— Task requirements —
Would you transcribe the lines running from the one that holds "Combining Gln14 to" to the last line of the records? Leave every picture out.

*** Data listing

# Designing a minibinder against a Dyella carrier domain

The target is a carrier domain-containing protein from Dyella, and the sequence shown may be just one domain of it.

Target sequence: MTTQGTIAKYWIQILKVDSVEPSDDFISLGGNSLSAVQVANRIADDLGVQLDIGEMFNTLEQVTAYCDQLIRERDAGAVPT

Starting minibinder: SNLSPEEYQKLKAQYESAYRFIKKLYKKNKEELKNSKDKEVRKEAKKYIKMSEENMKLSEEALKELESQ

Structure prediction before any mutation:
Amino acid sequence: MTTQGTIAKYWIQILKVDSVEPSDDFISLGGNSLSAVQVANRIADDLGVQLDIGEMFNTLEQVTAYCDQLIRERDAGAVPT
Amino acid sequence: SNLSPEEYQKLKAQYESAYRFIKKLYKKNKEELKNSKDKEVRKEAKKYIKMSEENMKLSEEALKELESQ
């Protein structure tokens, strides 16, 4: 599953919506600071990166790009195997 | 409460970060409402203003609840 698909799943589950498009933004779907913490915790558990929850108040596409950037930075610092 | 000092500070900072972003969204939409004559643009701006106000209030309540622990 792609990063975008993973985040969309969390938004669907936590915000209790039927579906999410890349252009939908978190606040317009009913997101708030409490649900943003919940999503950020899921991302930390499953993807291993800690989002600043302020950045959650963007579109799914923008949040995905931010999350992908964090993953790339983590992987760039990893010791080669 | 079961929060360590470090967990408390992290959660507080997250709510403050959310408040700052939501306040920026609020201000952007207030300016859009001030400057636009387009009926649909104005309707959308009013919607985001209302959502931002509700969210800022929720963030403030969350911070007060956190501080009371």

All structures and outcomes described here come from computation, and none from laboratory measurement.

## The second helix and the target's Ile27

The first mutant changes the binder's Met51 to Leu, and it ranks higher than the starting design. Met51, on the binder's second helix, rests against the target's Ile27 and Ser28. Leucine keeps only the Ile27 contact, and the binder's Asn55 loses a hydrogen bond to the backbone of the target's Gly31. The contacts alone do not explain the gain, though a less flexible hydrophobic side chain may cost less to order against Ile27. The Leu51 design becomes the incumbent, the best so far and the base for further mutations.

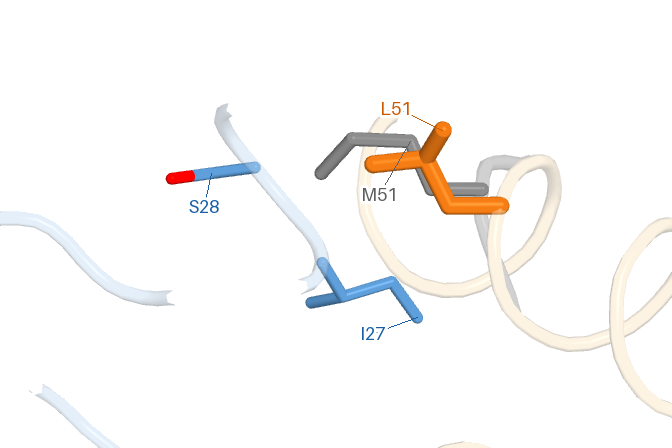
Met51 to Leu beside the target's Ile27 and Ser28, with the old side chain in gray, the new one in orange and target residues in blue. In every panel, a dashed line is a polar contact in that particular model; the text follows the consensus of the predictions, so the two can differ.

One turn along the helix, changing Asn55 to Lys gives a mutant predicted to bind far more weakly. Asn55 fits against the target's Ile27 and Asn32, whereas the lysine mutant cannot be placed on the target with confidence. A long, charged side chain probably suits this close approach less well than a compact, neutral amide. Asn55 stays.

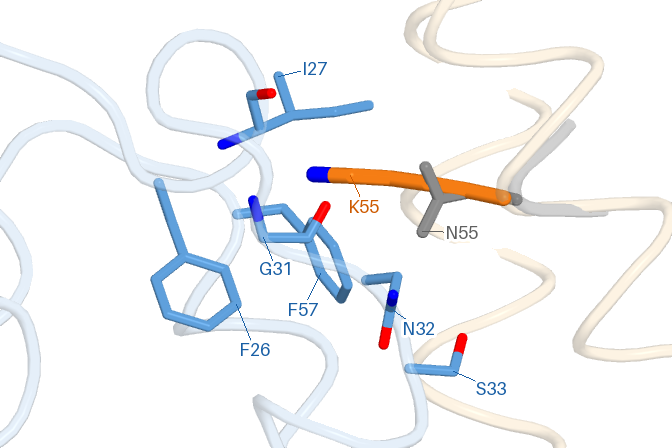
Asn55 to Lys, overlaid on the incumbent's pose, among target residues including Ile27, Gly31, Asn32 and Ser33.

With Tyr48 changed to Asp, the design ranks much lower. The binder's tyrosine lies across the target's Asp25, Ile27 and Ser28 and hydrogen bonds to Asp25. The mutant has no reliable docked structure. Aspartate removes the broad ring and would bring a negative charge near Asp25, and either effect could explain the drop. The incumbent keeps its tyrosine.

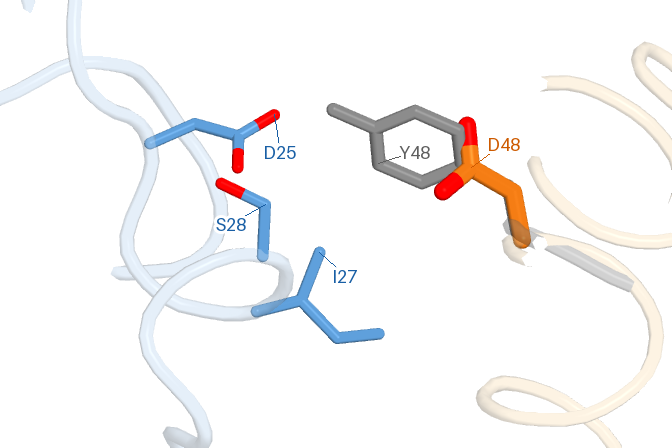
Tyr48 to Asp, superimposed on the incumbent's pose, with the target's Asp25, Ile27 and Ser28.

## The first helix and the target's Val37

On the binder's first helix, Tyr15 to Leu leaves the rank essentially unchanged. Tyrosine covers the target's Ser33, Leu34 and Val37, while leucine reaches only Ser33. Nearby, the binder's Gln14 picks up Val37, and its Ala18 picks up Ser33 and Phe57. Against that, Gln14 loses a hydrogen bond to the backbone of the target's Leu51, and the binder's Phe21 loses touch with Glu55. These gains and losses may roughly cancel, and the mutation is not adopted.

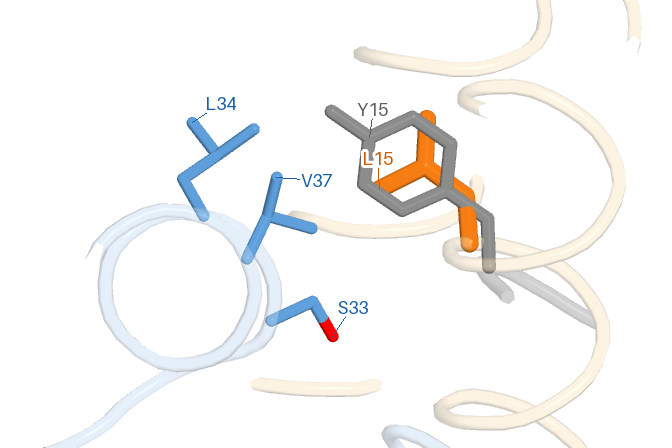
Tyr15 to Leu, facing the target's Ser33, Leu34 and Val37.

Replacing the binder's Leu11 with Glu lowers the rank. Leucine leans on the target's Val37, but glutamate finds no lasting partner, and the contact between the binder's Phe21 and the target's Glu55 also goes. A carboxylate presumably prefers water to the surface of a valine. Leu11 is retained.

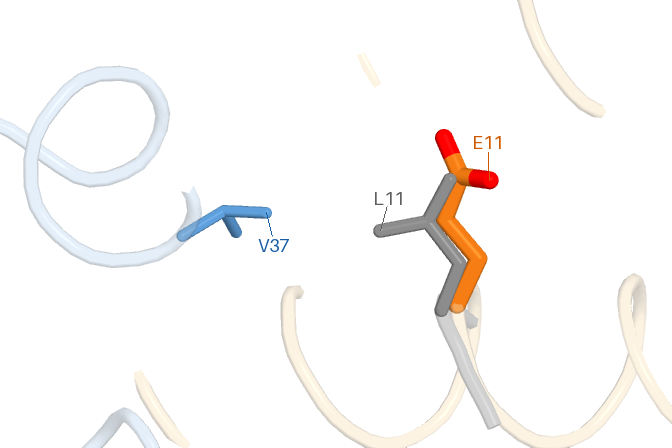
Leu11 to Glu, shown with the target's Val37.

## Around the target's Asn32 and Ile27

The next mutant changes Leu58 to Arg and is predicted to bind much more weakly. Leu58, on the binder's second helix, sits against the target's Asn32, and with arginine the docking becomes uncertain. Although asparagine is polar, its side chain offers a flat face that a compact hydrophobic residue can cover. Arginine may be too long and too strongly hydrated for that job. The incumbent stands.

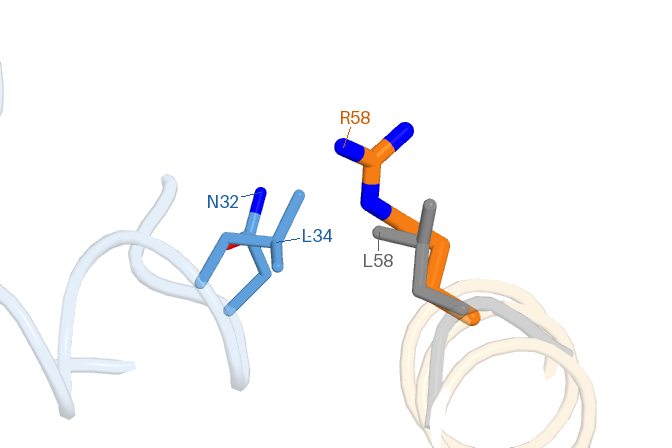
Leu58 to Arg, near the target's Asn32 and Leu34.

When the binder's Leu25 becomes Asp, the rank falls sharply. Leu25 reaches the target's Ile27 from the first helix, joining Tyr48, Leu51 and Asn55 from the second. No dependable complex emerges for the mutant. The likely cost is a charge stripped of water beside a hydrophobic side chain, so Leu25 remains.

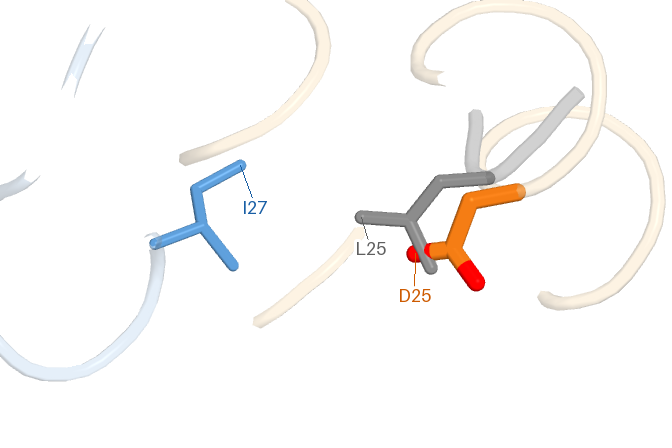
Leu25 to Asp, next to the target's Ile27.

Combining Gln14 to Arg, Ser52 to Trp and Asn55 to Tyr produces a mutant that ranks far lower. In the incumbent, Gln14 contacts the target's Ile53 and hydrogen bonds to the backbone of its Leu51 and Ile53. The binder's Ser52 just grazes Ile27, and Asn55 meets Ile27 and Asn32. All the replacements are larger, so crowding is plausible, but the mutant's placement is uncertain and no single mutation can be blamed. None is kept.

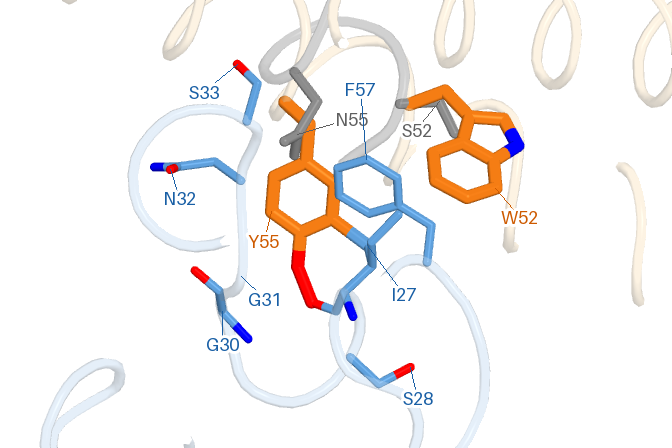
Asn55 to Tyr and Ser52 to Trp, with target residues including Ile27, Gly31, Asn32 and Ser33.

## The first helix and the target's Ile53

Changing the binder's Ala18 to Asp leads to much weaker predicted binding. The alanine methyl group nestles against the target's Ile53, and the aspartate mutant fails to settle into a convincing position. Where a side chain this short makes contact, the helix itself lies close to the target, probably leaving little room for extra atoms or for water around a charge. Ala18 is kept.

******

— Task solution —
Combining Gln14 to Arg, Ser52 to Trp and Asn55 to Tyr produces a mutant that ranks far lower. In the incumbent, Gln14 contacts the target's Ile53 and hydrogen bonds to the backbone of its Leu51 and Ile53. The binder's Ser52 just grazes Ile27, and Asn55 meets Ile27 and Asn32. All the replacements are larger, so crowding is plausible, but the mutant's placement is uncertain and no single mutation can be blamed. None is kept.

Asn55 to Tyr and Ser52 to Trp, with target residues including Ile27, Gly31, Asn32 and Ser33.

## The first helix and the target's Ile53

Changing the binder's Ala18 to Asp leads to much weaker predicted binding. The alanine methyl group nestles against the target's Ile53, and the aspartate mutant fails to settle into a convincing position. Where a side chain this short makes contact, the helix itself lies close to the target, probably leaving little room for extra atoms or for water around a charge. Ala18 is kept.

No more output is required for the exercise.